For most mathematicians, chalkboards are “their homes, their labs, their private thinking spaces”.
That is the view offered by Jessica Wynne, professor in the photography department at the Fashion Institute of Technology in New York, in her new book Do Not Erase: Mathematicians and Their Chalkboards (Princeton University Press). This includes full-page images of more than 100 chalkboards from Brazil and France as well as right across the US, each accompanied by reflections from the mathematicians. Many offer strong views on why their chalkboards remain an essential tool for thinking, teaching, collaborating – and even making friends.

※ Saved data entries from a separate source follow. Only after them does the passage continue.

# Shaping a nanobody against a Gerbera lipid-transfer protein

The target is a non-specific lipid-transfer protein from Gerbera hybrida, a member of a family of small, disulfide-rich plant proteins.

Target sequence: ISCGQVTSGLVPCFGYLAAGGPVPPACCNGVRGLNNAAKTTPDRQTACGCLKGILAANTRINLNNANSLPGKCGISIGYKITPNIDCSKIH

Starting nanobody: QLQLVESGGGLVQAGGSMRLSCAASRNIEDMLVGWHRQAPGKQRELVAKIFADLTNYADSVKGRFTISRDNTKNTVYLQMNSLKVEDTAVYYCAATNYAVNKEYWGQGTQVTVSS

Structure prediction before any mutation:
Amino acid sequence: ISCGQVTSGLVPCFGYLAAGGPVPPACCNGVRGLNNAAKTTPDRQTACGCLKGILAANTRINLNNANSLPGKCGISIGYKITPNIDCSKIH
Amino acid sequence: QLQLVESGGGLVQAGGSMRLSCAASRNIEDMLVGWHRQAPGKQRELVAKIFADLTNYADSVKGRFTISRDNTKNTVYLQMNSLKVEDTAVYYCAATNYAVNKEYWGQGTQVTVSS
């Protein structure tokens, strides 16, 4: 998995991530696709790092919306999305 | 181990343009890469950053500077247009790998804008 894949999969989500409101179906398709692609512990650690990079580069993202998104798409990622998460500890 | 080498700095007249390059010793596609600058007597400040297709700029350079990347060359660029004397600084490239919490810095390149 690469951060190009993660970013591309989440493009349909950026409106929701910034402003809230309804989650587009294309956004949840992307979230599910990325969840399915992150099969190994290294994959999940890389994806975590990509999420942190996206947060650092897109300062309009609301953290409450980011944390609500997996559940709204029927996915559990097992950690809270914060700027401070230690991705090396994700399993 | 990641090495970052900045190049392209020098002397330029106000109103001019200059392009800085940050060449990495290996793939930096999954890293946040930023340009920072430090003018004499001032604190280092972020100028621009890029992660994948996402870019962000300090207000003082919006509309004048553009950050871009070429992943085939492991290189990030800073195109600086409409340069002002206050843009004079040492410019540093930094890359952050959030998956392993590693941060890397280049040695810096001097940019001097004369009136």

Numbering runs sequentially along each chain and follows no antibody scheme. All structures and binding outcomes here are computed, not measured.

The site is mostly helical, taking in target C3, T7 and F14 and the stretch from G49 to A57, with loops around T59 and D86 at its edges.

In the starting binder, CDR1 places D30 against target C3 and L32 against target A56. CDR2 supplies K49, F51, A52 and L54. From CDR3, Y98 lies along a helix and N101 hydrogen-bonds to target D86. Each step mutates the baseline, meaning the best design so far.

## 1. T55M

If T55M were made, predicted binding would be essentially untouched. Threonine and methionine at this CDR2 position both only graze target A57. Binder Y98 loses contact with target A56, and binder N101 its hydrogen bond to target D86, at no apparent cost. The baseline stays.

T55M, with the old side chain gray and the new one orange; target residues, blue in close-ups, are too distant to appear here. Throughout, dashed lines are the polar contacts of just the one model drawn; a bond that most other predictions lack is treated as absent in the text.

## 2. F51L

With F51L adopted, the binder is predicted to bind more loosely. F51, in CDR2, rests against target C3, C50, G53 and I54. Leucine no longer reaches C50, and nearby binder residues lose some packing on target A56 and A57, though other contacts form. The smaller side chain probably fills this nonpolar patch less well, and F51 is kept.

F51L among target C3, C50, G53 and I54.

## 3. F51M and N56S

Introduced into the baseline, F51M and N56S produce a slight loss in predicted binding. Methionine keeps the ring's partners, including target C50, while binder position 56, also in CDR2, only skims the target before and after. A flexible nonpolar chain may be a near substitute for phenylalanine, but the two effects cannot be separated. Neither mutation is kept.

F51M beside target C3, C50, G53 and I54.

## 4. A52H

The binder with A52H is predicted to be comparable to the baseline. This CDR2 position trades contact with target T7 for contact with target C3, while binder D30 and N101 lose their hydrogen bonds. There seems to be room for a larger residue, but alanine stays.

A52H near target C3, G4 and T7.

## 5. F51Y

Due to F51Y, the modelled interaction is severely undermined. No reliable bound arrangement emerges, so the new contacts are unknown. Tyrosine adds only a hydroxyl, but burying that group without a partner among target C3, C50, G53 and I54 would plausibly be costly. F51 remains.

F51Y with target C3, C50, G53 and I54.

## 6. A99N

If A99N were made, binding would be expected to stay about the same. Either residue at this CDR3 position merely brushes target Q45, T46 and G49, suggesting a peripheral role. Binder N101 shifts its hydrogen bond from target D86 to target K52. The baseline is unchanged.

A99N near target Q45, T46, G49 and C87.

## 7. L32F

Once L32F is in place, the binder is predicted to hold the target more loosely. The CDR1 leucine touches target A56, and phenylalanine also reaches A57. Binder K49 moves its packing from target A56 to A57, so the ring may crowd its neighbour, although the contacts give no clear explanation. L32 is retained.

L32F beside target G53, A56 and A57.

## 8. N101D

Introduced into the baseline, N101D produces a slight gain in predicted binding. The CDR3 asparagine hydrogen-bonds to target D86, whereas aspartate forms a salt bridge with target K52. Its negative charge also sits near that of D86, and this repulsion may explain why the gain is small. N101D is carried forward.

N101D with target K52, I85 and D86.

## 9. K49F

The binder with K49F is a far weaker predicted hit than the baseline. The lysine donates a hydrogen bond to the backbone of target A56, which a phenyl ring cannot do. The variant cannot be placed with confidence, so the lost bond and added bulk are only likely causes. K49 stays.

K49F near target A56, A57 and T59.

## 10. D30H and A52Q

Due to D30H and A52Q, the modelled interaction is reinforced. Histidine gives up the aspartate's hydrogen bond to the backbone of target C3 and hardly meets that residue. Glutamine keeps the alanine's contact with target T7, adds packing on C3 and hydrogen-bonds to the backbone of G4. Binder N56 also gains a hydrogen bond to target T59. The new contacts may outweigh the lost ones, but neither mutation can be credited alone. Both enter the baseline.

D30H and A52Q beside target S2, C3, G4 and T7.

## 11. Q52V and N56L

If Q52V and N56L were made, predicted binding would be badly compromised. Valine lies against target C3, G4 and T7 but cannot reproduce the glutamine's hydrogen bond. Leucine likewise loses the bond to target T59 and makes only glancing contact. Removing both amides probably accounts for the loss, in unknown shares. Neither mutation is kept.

Simion Filip, associate professor of mathematics at the University of Chicago, sees the blackboard as “an active space, ready to change and willing to carry any thought…With a brief gesture and a sponge, one can modify past thoughts, fix mistakes, and express an improved understanding of a problem.” Although “a lecture on the blackboard goes more slowly than one using slides”, this means that “the audience can absorb the material more deeply. The flow of the lecture is recorded on the surface of the blackboard, and the audience therefore gains an expanded short-term memory.”
Although she admits that she “usually work[s] out [her] geometric problems in [her] mind or on paper”, Dusa McDuff, Helen Lyttle Kimmel ’42 professor of mathematics at Barnard College in New York, regards the blackboard as “essential to [her] teaching”, because “the physical and visual process of writing and drawing diagrams makes the thinking process more concrete and, one hopes, more accessible”.
For Ronen Mukamel, a mathematician and geneticist carrying out research at Harvard Medical School, “The chalkboard provides an antidote to some of the major pitfalls of modern forms of communication. Chalkboard communication naturally occurs at the speed of human thinking, since the presenter must physically write everything that will appear on the board.”
Meanwhile, Philippe Michel, chair in analytic number theory at the Swiss Institute of Technology in Lausanne, sets out the essential tools: a blackboard so tall that “its boundaries do not interrupt the flow of thinking and writing”; some “high-quality chalk”, such as “the legendary Japanese Hagamoro Fulltouch chalk”; “a large cloth wiper” to clean the board, and “a large rubber wiper” to dry it off again.
It is left to Nicholas Vlamis, an assistant professor at Queens College of the City University of New York, to explain why the chalkboard – “the glue that holds together this community and its rituals” – is also central to his social life: “My closest adult friendships have all begun through mathematical collaboration, standing in front of a chalkboard trying to understand, together, some mathematical puzzle. This experience, somehow, leads to friendship; it has been one of the great joys of my life.”